Each line of the material must be returned exactly.

---

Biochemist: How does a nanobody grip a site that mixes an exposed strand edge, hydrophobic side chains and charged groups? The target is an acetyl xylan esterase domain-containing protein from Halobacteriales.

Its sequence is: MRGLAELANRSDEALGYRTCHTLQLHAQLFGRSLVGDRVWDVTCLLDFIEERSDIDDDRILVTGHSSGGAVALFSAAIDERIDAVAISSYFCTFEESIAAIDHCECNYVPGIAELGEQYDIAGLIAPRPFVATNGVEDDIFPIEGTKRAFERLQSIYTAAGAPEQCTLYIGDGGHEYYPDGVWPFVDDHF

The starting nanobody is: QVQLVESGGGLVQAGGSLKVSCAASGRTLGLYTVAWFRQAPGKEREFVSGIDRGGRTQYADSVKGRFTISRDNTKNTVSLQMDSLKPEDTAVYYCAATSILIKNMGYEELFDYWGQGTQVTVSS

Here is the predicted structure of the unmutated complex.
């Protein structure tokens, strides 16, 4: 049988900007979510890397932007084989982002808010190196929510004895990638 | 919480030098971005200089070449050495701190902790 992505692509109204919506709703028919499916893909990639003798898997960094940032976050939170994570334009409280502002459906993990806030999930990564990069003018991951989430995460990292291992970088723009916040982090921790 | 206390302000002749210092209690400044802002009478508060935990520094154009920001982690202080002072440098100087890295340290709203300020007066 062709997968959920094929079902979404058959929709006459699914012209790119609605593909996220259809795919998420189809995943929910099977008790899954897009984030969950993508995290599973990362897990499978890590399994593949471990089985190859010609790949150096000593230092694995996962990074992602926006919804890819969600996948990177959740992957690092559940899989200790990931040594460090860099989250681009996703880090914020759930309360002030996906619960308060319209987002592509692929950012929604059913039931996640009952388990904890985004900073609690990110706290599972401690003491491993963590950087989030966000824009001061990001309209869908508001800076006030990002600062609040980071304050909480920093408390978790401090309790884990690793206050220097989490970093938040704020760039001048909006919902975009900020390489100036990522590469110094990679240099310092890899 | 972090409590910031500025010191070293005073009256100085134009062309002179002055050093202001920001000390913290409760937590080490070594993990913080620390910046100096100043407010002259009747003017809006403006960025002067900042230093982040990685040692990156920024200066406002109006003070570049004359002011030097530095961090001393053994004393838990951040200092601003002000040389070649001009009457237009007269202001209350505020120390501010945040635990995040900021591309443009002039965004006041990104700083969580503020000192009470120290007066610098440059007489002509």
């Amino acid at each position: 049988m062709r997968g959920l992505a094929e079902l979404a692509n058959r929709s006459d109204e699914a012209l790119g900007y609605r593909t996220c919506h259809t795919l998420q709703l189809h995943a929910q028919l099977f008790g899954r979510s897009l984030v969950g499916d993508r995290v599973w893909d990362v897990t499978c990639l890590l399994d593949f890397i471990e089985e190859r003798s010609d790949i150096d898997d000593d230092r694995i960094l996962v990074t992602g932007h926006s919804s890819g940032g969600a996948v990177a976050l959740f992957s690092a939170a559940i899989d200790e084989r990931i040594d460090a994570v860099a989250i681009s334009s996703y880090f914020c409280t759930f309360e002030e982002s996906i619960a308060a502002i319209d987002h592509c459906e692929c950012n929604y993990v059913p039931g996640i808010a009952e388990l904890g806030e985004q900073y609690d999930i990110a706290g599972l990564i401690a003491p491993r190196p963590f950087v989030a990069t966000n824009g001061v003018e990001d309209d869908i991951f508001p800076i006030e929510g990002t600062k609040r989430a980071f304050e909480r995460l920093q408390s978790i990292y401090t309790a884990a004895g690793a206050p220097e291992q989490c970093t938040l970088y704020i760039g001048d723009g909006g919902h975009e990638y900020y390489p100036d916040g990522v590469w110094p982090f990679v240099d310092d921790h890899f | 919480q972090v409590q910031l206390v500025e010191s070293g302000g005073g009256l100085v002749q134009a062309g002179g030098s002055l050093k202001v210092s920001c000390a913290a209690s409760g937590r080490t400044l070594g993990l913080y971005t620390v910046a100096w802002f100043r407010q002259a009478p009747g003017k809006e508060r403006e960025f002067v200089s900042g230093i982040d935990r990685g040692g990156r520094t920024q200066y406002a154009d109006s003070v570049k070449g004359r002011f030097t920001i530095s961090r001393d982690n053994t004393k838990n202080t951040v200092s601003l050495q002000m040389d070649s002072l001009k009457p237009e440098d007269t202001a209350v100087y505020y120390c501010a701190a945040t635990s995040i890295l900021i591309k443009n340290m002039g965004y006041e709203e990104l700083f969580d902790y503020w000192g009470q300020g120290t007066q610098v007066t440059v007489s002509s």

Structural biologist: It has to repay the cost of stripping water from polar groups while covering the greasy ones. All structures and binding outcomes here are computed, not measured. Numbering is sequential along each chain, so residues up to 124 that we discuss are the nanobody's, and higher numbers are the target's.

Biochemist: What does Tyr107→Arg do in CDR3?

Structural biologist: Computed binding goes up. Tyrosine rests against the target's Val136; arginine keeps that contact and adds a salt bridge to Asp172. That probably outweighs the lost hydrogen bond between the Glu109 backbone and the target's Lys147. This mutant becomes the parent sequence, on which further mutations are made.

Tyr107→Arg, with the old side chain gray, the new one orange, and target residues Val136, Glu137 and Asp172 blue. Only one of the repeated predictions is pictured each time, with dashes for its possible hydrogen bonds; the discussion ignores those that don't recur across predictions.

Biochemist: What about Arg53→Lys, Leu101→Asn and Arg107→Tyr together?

---

### RESULT OF THIS EXERCISE
Biochemist: How does a nanobody grip a site that mixes an exposed strand edge, hydrophobic side chains and charged groups? The target is an acetyl xylan esterase domain-containing protein from Halobacteriales.

Its sequence is: MRGLAELANRSDEALGYRTCHTLQLHAQLFGRSLVGDRVWDVTCLLDFIEERSDIDDDRILVTGHSSGGAVALFSAAIDERIDAVAISSYFCTFEESIAAIDHCECNYVPGIAELGEQYDIAGLIAPRPFVATNGVEDDIFPIEGTKRAFERLQSIYTAAGAPEQCTLYIGDGGHEYYPDGVWPFVDDHF

The starting nanobody is: QVQLVESGGGLVQAGGSLKVSCAASGRTLGLYTVAWFRQAPGKEREFVSGIDRGGRTQYADSVKGRFTISRDNTKNTVSLQMDSLKPEDTAVYYCAATSILIKNMGYEELFDYWGQGTQVTVSS

Here is the predicted structure of the unmutated complex.
């Protein structure tokens, strides 16, 4: 049988900007979510890397932007084989982002808010190196929510004895990638 | 919480030098971005200089070449050495701190902790 992505692509109204919506709703028919499916893909990639003798898997960094940032976050939170994570334009409280502002459906993990806030999930990564990069003018991951989430995460990292291992970088723009916040982090921790 | 206390302000002749210092209690400044802002009478508060935990520094154009920001982690202080002072440098100087890295340290709203300020007066 062709997968959920094929079902979404058959929709006459699914012209790119609605593909996220259809795919998420189809995943929910099977008790899954897009984030969950993508995290599973990362897990499978890590399994593949471990089985190859010609790949150096000593230092694995996962990074992602926006919804890819969600996948990177959740992957690092559940899989200790990931040594460090860099989250681009996703880090914020759930309360002030996906619960308060319209987002592509692929950012929604059913039931996640009952388990904890985004900073609690990110706290599972401690003491491993963590950087989030966000824009001061990001309209869908508001800076006030990002600062609040980071304050909480920093408390978790401090309790884990690793206050220097989490970093938040704020760039001048909006919902975009900020390489100036990522590469110094990679240099310092890899 | 972090409590910031500025010191070293005073009256100085134009062309002179002055050093202001920001000390913290409760937590080490070594993990913080620390910046100096100043407010002259009747003017809006403006960025002067900042230093982040990685040692990156920024200066406002109006003070570049004359002011030097530095961090001393053994004393838990951040200092601003002000040389070649001009009457237009007269202001209350505020120390501010945040635990995040900021591309443009002039965004006041990104700083969580503020000192009470120290007066610098440059007489002509």
């Amino acid at each position: 049988m062709r997968g959920l992505a094929e079902l979404a692509n058959r929709s006459d109204e699914a012209l790119g900007y609605r593909t996220c919506h259809t795919l998420q709703l189809h995943a929910q028919l099977f008790g899954r979510s897009l984030v969950g499916d993508r995290v599973w893909d990362v897990t499978c990639l890590l399994d593949f890397i471990e089985e190859r003798s010609d790949i150096d898997d000593d230092r694995i960094l996962v990074t992602g932007h926006s919804s890819g940032g969600a996948v990177a976050l959740f992957s690092a939170a559940i899989d200790e084989r990931i040594d460090a994570v860099a989250i681009s334009s996703y880090f914020c409280t759930f309360e002030e982002s996906i619960a308060a502002i319209d987002h592509c459906e692929c950012n929604y993990v059913p039931g996640i808010a009952e388990l904890g806030e985004q900073y609690d999930i990110a706290g599972l990564i401690a003491p491993r190196p963590f950087v989030a990069t966000n824009g001061v003018e990001d309209d869908i991951f508001p800076i006030e929510g990002t600062k609040r989430a980071f304050e909480r995460l920093q408390s978790i990292y401090t309790a884990a004895g690793a206050p220097e291992q989490c970093t938040l970088y704020i760039g001048d723009g909006g919902h975009e990638y900020y390489p100036d916040g990522v590469w110094p982090f990679v240099d310092d921790h890899f | 919480q972090v409590q910031l206390v500025e010191s070293g302000g005073g009256l100085v002749q134009a062309g002179g030098s002055l050093k202001v210092s920001c000390a913290a209690s409760g937590r080490t400044l070594g993990l913080y971005t620390v910046a100096w802002f100043r407010q002259a009478p009747g003017k809006e508060r403006e960025f002067v200089s900042g230093i982040d935990r990685g040692g990156r520094t920024q200066y406002a154009d109006s003070v570049k070449g004359r002011f030097t920001i530095s961090r001393d982690n053994t004393k838990n202080t951040v200092s601003l050495q002000m040389d070649s002072l001009k009457p237009e440098d007269t202001a209350v100087y505020y120390c501010a701190a945040t635990s995040i890295l900021i591309k443009n340290m002039g965004y006041e709203e990104l700083f969580d902790y503020w000192g009470q300020g120290t007066q610098v007066t440059v007489s002509s």

Structural biologist: It has to repay the cost of stripping water from polar groups while covering the greasy ones. All structures and binding outcomes here are computed, not measured. Numbering is sequential along each chain, so residues up to 124 that we discuss are the nanobody's, and higher numbers are the target's.

Biochemist: What does Tyr107→Arg do in CDR3?

Structural biologist: Computed binding goes up. Tyrosine rests against the target's Val136; arginine keeps that contact and adds a salt bridge to Asp172. That probably outweighs the lost hydrogen bond between the Glu109 backbone and the target's Lys147. This mutant becomes the parent sequence, on which further mutations are made.

Tyr107→Arg, with the old side chain gray, the new one orange, and target residues Val136, Glu137 and Asp172 blue. Only one of the repeated predictions is pictured each time, with dashes for its possible hydrogen bonds; the discussion ignores those that don't recur across predictions.

Biochemist: What about Arg53→Lys, Leu101→Asn and Arg107→Tyr together?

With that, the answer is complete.